In Nairobi, Petrol will continue retailing at Ksh127.14 per litre, Diesel Ksh107.66 per litre, and Ksh97.85 per litre of kerosene until August 14, when EPRA will review the prices next.
The fuel prices in the country were set to increase following a rise in the global prices of crude oil. Over the past one week, a barrel of crude oil has been selling at between $75-80. A few months ago, crude was selling at just $60 per barrel, and for most of 2020, the price was below $50.
The increase in fuel prices would have seen Kenyans pay more for transportation and cooking costs, and would also have led to the increase in prices of other consumer goods.

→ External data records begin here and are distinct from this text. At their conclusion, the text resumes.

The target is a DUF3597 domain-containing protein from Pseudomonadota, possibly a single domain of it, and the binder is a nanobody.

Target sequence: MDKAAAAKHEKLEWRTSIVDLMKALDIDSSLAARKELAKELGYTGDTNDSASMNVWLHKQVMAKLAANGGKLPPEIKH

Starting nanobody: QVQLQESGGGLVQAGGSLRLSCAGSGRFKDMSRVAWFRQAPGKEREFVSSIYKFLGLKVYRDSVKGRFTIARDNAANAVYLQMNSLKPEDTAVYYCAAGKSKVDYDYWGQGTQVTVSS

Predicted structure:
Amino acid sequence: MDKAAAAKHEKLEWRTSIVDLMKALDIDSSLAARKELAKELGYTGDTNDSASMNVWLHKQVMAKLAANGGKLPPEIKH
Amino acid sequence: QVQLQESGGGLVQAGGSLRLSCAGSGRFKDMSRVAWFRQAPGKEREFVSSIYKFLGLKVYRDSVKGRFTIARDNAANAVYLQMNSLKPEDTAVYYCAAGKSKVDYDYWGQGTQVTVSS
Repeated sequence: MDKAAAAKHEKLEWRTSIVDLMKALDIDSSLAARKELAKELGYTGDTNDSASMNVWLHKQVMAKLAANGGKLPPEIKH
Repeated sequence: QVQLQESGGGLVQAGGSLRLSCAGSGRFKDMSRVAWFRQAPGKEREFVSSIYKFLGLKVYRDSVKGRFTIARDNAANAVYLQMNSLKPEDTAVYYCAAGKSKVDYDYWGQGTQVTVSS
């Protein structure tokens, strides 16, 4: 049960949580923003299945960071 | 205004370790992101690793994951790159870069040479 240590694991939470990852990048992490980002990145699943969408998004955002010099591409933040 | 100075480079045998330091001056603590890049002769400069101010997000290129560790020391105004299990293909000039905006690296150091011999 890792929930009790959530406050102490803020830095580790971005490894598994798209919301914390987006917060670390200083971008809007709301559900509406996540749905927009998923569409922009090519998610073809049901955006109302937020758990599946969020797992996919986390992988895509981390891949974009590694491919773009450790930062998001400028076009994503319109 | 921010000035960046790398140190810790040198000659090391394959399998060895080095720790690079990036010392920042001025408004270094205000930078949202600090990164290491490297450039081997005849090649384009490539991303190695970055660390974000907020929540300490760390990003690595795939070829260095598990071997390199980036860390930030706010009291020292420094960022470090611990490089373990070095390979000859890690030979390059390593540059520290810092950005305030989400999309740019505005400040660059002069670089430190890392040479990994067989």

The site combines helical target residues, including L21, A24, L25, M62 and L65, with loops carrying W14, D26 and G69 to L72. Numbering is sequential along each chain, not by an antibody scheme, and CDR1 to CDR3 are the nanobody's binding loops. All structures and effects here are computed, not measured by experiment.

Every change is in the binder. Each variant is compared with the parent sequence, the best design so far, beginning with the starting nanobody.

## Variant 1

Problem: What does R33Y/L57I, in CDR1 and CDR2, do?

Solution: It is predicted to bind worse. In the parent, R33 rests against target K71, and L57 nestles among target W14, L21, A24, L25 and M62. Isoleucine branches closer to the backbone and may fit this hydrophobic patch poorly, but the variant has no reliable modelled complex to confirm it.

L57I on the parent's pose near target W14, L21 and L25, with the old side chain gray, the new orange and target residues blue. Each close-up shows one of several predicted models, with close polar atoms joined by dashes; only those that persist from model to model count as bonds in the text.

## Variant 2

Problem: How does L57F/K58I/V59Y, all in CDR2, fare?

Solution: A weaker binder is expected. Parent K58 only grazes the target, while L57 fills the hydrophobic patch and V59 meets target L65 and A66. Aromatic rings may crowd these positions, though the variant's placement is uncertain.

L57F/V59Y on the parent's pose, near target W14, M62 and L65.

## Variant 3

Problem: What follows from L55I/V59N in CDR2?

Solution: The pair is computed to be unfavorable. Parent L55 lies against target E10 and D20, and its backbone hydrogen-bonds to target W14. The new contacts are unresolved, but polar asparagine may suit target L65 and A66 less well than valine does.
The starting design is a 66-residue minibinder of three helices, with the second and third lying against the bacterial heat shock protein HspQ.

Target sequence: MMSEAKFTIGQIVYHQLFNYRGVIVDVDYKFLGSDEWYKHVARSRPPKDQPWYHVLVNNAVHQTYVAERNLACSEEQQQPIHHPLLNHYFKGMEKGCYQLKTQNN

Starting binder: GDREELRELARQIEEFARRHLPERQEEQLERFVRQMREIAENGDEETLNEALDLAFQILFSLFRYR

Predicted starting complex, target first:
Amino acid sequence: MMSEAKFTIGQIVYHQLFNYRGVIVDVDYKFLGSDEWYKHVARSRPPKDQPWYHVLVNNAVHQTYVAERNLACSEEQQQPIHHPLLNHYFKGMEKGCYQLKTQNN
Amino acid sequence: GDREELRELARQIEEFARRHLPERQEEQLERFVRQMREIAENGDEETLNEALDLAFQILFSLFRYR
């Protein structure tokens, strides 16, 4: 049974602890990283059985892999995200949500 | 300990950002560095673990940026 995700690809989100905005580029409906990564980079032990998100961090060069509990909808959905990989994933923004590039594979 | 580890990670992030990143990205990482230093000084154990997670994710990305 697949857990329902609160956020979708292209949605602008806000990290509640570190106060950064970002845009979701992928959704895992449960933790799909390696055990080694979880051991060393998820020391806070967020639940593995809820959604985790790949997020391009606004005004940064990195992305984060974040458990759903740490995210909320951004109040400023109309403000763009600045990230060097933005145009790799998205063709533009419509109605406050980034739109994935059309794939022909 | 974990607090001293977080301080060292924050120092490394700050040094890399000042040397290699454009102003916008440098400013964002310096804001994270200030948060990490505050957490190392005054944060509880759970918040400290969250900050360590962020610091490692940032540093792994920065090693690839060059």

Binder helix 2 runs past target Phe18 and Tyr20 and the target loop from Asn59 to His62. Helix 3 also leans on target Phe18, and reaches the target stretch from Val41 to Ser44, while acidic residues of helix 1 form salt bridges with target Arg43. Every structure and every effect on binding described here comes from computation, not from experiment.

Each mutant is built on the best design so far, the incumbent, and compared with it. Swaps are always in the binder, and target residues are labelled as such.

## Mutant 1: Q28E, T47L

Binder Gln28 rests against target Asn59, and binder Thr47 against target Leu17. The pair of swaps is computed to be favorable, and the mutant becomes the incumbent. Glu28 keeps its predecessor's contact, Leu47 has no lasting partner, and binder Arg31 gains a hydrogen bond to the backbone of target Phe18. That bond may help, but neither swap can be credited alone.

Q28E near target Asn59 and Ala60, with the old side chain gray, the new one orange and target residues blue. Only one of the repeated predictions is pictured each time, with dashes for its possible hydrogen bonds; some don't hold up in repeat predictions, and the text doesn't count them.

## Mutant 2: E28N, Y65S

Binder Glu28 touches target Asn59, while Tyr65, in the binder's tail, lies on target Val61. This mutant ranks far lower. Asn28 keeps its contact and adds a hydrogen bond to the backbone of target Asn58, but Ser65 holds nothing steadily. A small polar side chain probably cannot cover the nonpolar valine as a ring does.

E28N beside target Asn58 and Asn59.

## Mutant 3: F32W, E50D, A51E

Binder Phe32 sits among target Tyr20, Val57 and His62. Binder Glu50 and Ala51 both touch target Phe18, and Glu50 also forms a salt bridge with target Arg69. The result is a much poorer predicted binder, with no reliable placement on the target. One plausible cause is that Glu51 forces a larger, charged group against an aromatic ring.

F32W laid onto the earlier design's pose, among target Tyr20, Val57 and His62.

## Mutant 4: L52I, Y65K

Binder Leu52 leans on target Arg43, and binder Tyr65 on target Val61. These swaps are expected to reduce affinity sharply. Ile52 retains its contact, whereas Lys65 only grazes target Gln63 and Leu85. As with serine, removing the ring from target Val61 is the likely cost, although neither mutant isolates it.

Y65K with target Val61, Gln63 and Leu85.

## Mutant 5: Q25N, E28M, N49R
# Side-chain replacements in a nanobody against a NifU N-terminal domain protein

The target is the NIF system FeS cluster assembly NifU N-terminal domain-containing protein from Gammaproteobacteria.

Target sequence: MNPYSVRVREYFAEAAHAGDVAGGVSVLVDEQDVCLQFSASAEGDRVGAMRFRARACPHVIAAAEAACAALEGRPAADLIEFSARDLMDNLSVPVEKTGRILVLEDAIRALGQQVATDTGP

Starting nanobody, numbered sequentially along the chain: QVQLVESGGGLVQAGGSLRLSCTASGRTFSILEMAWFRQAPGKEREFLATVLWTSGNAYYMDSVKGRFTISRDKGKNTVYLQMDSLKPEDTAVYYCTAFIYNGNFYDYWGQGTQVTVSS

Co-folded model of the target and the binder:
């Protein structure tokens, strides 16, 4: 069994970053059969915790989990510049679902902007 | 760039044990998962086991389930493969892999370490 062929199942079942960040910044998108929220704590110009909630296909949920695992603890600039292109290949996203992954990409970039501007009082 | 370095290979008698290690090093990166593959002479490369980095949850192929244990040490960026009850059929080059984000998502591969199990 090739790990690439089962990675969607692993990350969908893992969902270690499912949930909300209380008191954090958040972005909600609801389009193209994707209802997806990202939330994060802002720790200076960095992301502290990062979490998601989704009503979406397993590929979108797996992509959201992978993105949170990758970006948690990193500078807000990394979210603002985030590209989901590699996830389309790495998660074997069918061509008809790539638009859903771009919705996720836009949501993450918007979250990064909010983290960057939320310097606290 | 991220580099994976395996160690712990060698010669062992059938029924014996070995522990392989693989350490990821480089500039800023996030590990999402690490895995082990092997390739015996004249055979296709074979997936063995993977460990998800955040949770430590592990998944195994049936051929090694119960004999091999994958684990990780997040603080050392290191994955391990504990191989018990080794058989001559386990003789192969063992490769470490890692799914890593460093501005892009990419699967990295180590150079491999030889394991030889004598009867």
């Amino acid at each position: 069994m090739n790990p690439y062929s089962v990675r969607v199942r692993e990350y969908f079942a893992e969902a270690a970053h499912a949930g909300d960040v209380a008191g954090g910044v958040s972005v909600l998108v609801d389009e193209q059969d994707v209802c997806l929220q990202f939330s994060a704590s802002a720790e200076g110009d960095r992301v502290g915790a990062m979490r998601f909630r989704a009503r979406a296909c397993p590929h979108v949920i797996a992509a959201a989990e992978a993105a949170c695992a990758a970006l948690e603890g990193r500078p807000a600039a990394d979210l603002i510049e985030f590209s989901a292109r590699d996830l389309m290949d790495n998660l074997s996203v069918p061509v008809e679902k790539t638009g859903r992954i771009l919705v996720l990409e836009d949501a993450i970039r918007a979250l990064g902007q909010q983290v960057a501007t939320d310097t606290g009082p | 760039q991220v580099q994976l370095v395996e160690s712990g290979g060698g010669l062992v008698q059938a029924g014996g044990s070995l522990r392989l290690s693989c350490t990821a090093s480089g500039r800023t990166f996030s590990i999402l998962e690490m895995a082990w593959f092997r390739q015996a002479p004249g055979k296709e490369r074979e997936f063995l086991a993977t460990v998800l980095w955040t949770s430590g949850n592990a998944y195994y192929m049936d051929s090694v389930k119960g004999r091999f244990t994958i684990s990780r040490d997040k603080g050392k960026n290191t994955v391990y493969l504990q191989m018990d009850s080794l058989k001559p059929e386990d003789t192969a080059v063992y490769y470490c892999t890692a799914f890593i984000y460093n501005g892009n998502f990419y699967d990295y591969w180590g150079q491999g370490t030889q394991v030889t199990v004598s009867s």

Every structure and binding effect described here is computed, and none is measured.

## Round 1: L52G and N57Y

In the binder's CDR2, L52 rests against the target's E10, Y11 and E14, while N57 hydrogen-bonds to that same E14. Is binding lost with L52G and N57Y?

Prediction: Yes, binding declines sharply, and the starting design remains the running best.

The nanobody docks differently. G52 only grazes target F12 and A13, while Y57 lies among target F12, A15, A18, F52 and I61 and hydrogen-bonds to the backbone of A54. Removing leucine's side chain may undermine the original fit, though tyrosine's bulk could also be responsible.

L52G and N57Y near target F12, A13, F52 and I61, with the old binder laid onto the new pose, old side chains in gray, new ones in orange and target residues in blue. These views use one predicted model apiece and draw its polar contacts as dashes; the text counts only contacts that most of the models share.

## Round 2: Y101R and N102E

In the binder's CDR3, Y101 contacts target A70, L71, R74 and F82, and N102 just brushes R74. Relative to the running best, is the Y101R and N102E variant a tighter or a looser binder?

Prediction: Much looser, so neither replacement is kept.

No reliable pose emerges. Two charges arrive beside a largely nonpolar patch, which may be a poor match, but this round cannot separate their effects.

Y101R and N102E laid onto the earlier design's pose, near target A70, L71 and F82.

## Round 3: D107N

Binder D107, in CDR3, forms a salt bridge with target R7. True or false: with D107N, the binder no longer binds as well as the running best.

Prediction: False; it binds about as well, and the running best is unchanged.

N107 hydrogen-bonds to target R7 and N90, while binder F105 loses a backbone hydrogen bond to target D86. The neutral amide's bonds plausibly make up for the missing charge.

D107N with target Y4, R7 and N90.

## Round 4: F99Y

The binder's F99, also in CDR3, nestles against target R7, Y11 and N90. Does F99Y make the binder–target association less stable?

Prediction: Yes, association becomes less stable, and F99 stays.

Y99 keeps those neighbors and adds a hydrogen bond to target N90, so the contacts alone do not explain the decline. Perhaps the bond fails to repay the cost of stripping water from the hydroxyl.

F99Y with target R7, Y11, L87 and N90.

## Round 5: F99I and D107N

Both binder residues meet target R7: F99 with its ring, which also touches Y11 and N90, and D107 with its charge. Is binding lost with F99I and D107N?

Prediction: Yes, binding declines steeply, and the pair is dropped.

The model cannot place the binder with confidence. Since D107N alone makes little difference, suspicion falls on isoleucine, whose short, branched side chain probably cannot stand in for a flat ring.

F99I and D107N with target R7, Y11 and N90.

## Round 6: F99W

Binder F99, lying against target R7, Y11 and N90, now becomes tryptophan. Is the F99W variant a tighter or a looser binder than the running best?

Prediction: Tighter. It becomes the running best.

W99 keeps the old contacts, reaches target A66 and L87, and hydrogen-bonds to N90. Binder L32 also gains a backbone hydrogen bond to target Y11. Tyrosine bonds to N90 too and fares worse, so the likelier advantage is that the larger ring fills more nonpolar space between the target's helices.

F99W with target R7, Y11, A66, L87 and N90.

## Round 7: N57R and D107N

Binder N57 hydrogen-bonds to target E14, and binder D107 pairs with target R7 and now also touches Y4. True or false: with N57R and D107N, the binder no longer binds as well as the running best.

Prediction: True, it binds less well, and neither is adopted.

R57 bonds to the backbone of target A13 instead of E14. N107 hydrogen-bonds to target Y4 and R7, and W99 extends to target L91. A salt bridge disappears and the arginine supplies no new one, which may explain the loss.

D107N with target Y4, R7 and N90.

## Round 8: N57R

Despite the increasing cost of living, there are signs that the economy has started recovering from the slump caused by the Covid 19 pandemic, among them being increasing motor vehicle sales.
According to data from the Kenya Motor Industry Association (KMIA), there has been a 35% increase in the sale of new motor vehicles in the first half of 2021, with dealers like Toyota Kenya, Simba Corporation and Isuzu East Africa cumulatively selling 6,246 units, which is a significant increase from just 4,628 units in the same period in 2020.
The 4,628 figure in 2020, which was a huge drop from the 6,294 units sold in 2019, was attributed to the job losses and uncertainty that came when the Covid 19 pandemic hit the country in March last year. The 35% surge in the first half of 2021 is a strong indicator that the economy has started recovering, giving people the confidence to invest in high value items like motor vehicles.
The increase in the sale of new motor vehicles comes as importers of used cars are going to court to stop the implementation of a new law that requires vehicles to be issued with registration number plates during clearance. In the past, cars were issued with registration number plates when they got sold.
In a country where buyers show preference for vehicles with the latest number plates, the used car importers say that this law will force those who import their cars earlier to sell them at discounts that could wipe off their entire margins on the units.
For the first time, Safaricom PLC has announced the revenues from their Lipa na M-Pesa mobile payment platform. In the release, Safaricom reported that the Lipa na M-pesa platform is now generating Ksh40 million in monthly revenue, or about Ksh1.33 million daily.
In the year ended March, the Lipa na M-Pesa platform generated a total revenue of Ksh480 milion, accounting for 0.5% of the Ksh82.6 billion revenue generated by Mpesa in the same period.
The horticulture industry brought in Ksh77 billion in the first half of 2021, a Ksh6 billion drop from the Ksh83.3 billion reported for the same period in 2020. This year’s fall in earnings is the steepest in an industry that has been in decline since 2016.
The Directorate of Horticulture blames the decline on a decrease in the quality of produce, something that has led to lower demand and lower prices from the international market.
With Europe still being the largest market for Kenya’s horticultural produce, the Agriculture and Food Authority has advised on the need for the Kenyan horticulture industry to start exploring new markets. This comes at a time when holders of the Kenyan passport are being barred from accessing 54 countries due to the new coronavirus variant.
All these developments over the past 7 days show that, while there is a lot of optimism that the economy will bounce back from the slump that started last year, a lot of things will get tougher for most Kenyans before they get better.